* EXERCISE INPUT:
———

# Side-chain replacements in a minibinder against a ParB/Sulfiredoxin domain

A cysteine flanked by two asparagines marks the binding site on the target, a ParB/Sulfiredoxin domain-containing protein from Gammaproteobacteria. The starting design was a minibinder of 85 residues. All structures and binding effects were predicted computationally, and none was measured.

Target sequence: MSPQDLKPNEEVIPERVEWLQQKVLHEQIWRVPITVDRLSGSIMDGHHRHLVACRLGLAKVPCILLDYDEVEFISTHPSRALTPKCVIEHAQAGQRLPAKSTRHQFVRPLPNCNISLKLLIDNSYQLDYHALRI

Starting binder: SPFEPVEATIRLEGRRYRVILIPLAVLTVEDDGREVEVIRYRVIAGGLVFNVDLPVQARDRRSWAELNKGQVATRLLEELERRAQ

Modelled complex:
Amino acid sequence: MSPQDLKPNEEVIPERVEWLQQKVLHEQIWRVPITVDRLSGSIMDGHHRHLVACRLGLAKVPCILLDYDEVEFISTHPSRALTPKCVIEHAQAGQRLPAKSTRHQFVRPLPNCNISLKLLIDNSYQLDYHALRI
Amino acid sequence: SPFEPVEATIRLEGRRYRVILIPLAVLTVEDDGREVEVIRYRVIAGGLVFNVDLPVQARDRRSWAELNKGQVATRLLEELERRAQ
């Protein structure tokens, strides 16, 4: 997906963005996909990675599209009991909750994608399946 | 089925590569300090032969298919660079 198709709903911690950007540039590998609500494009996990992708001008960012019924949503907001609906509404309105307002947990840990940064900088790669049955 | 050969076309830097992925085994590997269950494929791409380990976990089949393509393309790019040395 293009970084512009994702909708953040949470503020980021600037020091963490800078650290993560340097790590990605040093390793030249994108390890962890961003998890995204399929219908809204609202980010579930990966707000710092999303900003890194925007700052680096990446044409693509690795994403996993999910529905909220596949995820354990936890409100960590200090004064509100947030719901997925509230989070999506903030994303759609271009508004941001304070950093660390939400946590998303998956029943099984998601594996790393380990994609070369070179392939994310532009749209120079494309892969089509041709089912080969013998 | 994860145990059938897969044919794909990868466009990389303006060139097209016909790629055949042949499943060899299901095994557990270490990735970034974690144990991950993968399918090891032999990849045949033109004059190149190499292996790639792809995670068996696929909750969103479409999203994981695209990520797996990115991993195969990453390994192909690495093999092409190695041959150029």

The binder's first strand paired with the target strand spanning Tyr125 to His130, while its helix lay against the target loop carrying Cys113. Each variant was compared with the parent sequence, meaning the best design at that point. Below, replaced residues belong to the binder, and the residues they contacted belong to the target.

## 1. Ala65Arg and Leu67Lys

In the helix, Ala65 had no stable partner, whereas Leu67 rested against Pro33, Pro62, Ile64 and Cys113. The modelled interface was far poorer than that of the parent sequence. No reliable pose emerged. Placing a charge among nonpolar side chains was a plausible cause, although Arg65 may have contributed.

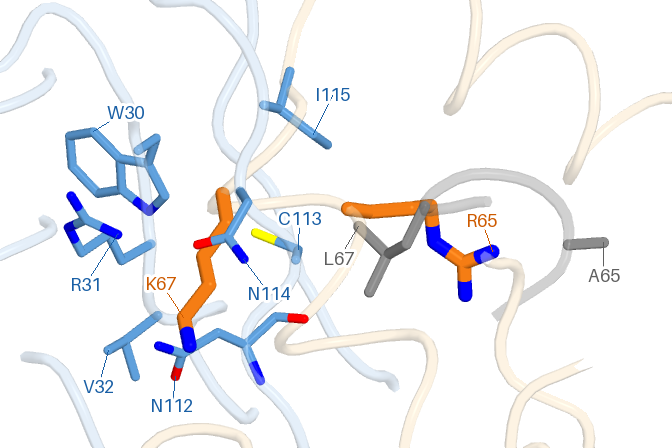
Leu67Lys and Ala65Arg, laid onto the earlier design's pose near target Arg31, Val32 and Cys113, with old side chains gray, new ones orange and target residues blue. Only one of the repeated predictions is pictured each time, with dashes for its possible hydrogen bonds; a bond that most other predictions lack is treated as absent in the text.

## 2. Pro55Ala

———

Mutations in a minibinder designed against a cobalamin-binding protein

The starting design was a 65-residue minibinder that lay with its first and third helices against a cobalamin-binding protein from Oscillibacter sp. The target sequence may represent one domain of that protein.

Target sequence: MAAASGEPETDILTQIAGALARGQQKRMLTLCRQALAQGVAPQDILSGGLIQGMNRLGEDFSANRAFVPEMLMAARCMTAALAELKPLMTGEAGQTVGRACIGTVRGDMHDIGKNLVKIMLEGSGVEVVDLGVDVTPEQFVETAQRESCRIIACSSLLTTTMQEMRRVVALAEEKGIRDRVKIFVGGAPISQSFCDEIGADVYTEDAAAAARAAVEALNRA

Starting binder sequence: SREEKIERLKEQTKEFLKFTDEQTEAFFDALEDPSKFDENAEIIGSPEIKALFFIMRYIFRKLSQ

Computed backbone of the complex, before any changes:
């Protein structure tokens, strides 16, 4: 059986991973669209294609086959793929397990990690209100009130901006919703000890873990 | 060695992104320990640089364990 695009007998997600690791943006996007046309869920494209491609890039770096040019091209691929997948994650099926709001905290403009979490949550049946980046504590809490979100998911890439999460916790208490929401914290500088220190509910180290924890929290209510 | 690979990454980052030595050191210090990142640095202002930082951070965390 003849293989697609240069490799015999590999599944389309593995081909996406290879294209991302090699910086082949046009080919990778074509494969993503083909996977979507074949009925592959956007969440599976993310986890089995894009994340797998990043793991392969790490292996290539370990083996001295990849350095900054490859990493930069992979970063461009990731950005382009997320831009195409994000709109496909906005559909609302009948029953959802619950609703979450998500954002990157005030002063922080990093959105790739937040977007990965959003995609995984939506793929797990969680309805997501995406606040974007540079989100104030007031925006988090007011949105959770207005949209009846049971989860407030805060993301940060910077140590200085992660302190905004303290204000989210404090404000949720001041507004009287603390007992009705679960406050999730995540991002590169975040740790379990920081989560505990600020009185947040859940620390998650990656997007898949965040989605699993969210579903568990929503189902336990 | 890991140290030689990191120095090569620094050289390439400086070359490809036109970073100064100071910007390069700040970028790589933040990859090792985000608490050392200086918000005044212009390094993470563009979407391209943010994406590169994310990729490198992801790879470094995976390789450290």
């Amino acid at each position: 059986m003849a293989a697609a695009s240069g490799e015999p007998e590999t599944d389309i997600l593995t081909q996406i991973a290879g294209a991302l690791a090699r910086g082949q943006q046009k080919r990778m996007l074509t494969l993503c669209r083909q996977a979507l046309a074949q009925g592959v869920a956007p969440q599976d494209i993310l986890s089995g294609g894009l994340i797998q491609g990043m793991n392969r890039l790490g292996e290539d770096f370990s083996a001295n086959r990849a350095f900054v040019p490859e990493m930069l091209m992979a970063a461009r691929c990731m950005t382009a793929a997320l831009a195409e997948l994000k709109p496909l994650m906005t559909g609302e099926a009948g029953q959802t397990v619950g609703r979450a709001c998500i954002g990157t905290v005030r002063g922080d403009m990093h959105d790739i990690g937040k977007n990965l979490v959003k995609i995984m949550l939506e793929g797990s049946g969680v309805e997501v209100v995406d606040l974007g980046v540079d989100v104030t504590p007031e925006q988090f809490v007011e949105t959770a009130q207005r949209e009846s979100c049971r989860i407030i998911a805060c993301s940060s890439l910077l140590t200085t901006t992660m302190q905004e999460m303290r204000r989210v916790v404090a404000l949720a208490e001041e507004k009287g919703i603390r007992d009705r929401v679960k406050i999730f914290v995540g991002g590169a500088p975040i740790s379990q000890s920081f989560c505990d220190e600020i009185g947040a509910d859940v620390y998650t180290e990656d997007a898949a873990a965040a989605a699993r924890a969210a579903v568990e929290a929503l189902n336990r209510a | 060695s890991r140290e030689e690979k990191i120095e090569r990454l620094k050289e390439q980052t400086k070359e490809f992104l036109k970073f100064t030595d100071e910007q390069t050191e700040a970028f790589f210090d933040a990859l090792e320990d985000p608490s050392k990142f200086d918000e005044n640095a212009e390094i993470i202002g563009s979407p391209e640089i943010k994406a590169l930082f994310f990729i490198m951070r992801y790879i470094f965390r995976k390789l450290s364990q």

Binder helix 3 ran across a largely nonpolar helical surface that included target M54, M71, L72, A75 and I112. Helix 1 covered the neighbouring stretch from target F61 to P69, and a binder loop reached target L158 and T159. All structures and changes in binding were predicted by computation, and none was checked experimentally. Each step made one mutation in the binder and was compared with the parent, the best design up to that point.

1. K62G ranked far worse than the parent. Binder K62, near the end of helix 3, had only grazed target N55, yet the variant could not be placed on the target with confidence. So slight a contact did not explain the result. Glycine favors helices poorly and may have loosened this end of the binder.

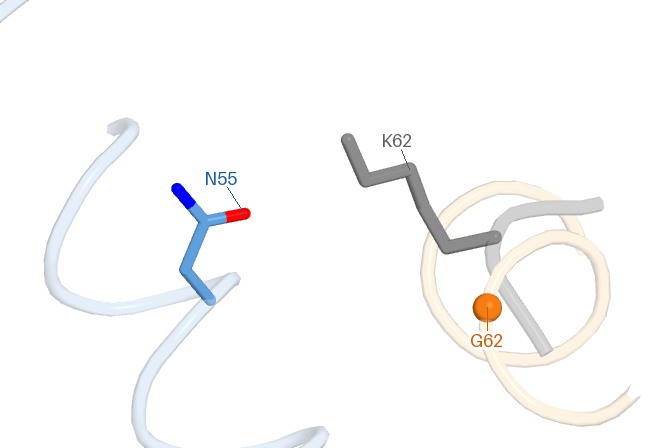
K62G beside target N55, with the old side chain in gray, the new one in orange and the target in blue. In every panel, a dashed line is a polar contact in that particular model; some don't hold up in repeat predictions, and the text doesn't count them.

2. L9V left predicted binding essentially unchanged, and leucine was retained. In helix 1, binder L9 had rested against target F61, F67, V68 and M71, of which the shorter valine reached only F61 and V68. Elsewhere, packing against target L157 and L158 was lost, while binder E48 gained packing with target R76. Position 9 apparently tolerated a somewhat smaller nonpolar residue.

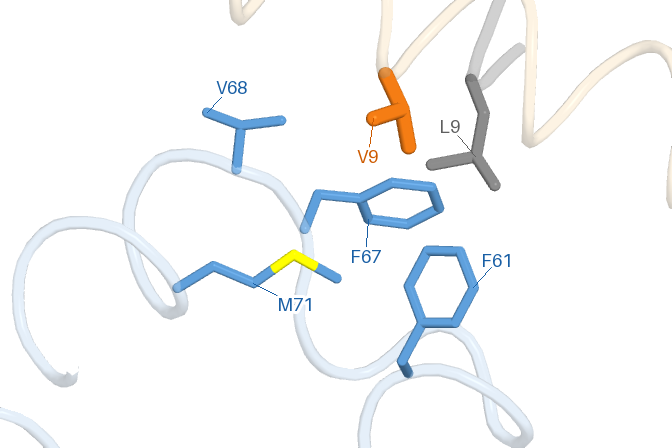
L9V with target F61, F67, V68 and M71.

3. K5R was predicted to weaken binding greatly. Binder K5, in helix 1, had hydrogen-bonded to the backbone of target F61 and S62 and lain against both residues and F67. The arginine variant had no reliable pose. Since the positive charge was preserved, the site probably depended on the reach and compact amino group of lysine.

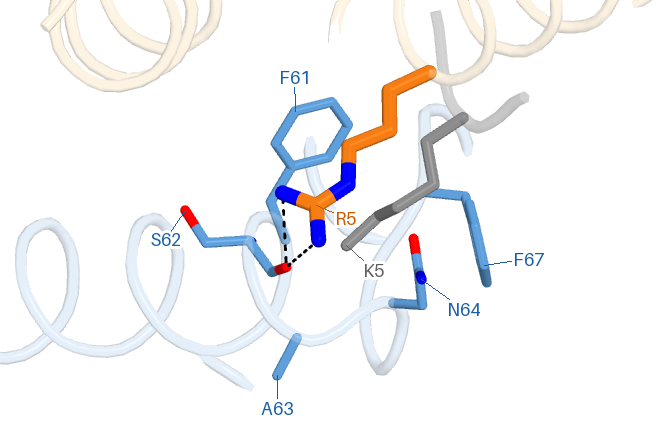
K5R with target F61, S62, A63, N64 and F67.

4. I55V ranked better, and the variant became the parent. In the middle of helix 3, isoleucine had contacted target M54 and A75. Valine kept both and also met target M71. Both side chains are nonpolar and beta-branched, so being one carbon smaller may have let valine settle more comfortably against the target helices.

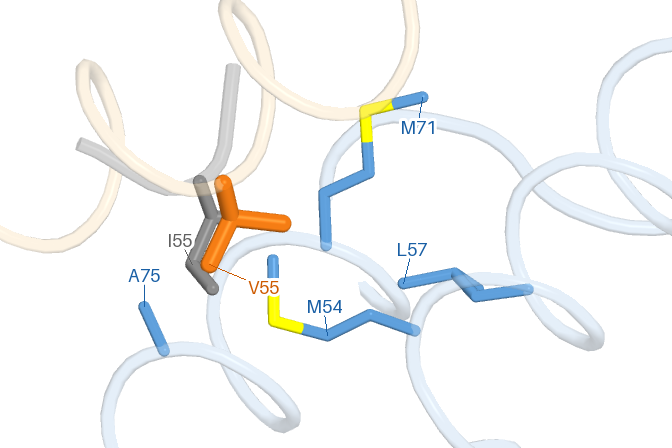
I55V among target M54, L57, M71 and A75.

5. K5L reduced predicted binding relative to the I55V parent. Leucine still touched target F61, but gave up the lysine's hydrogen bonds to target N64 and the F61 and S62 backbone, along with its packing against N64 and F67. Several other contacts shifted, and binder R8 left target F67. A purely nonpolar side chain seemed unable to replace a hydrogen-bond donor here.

———

Extract, without any images, the part of the material above that opens with the line containing "K5R with target F61, S62, A63, N64 and F67." and closes with the line containing "I55V among target M54, L57, M71 and A75.", both lines included.

K5R with target F61, S62, A63, N64 and F67.

4. I55V ranked better, and the variant became the parent. In the middle of helix 3, isoleucine had contacted target M54 and A75. Valine kept both and also met target M71. Both side chains are nonpolar and beta-branched, so being one carbon smaller may have let valine settle more comfortably against the target helices.

I55V among target M54, L57, M71 and A75.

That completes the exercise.